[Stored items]
━━━━
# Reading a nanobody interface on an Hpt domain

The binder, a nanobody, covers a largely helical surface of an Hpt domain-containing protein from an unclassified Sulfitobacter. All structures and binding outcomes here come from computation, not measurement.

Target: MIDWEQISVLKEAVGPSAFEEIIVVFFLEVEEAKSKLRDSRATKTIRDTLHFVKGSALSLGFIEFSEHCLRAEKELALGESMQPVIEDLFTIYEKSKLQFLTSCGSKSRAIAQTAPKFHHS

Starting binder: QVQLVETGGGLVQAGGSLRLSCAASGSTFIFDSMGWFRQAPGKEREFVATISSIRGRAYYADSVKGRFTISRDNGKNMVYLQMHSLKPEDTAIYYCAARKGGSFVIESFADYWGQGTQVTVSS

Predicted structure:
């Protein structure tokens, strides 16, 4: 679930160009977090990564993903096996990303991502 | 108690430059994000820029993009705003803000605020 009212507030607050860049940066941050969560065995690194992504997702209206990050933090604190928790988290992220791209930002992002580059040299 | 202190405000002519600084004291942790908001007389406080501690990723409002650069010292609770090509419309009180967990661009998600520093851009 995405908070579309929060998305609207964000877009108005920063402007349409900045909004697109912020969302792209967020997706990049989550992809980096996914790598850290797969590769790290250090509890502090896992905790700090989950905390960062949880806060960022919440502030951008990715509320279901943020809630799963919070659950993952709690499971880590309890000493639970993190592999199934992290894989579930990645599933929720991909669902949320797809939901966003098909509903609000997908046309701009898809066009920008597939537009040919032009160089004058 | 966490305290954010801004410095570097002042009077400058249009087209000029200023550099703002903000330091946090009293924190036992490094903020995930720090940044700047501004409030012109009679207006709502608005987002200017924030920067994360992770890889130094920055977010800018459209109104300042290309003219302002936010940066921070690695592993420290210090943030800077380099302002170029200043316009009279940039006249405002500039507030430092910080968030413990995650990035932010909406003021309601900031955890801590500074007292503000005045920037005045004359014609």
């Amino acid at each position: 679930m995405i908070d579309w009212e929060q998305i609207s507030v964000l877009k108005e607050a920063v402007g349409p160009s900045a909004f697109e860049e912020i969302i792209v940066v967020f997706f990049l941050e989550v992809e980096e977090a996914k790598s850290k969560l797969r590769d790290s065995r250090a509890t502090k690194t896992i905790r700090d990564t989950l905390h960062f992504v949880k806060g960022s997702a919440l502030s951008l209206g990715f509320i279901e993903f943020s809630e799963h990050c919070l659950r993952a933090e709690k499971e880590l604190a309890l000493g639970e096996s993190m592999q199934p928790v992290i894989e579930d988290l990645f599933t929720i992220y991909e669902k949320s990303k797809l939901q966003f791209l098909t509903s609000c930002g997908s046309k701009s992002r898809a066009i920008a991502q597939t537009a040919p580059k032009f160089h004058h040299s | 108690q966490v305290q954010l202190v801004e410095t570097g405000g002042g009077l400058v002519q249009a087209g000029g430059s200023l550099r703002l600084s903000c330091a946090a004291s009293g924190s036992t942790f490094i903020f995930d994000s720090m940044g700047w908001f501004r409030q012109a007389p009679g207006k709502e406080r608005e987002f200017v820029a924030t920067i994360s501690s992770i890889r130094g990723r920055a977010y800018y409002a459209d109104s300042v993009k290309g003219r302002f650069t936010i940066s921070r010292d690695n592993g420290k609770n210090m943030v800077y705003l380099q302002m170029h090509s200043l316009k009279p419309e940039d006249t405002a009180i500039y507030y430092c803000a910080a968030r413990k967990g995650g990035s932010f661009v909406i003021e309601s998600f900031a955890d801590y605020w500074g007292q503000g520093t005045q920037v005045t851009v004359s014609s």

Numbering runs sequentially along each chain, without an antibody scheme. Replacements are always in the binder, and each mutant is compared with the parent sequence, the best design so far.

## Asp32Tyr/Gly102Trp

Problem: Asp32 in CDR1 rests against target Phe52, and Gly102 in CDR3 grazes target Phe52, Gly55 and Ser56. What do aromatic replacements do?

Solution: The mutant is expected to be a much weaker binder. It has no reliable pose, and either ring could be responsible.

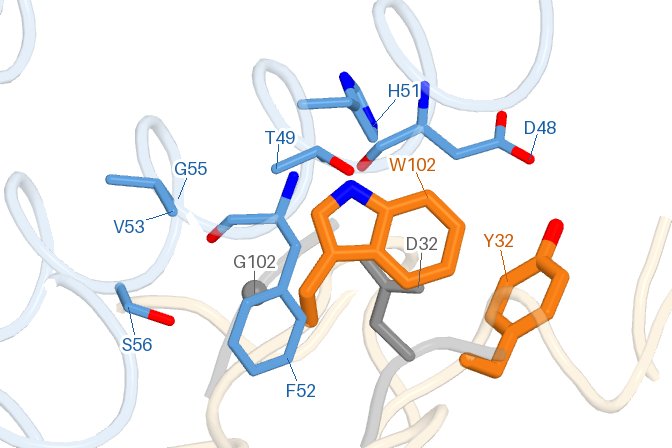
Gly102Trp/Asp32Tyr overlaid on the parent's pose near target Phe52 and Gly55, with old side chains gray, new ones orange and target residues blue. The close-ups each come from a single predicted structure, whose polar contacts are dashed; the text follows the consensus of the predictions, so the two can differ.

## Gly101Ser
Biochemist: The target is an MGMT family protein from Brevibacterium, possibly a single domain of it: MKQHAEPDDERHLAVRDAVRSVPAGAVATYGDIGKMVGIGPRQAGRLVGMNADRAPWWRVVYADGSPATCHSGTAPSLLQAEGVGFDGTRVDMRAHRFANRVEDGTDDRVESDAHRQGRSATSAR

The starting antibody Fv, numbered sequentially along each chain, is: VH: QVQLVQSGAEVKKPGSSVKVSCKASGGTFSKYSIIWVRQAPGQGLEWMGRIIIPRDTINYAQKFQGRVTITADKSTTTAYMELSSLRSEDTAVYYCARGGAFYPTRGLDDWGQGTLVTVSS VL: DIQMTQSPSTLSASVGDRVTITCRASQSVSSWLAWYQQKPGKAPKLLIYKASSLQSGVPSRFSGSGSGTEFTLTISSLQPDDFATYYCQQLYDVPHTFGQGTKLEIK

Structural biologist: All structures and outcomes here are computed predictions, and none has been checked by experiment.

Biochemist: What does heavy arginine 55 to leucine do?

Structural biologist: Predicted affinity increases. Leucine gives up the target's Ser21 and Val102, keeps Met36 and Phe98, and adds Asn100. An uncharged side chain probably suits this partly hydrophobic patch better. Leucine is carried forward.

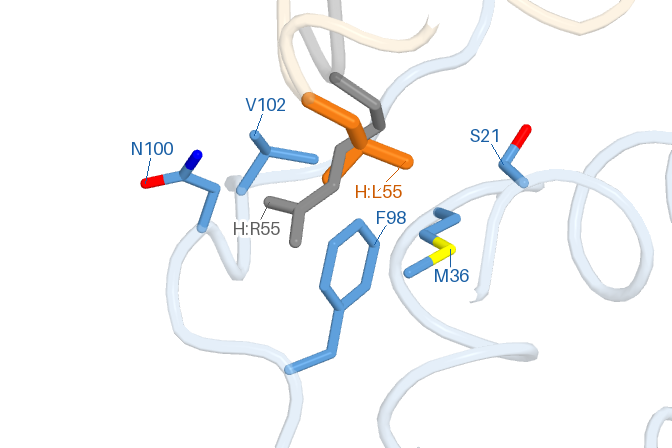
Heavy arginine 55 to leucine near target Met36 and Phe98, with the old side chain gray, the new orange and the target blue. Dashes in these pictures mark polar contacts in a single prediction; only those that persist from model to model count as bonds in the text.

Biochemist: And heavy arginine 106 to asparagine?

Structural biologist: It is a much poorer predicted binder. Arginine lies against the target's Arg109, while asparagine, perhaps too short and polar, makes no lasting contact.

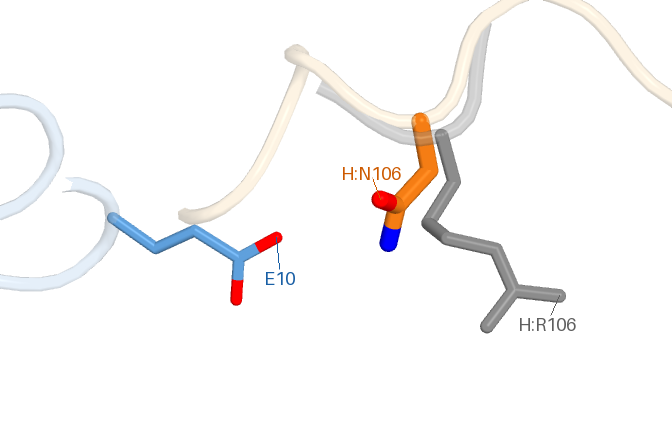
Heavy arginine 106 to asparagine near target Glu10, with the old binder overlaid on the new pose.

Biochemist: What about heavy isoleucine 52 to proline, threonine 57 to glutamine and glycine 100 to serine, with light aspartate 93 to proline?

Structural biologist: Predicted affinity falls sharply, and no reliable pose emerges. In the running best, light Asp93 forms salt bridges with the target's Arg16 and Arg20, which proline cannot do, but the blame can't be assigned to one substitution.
━━━━
AIM OF THE EXERCISE
Given the data above, which lines hold the string "light"? Return them.

EXERCISE OUTPUT
Biochemist: What about heavy isoleucine 52 to proline, threonine 57 to glutamine and glycine 100 to serine, with light aspartate 93 to proline?
Structural biologist: Predicted affinity falls sharply, and no reliable pose emerges. In the running best, light Asp93 forms salt bridges with the target's Arg16 and Arg20, which proline cannot do, but the blame can't be assigned to one substitution.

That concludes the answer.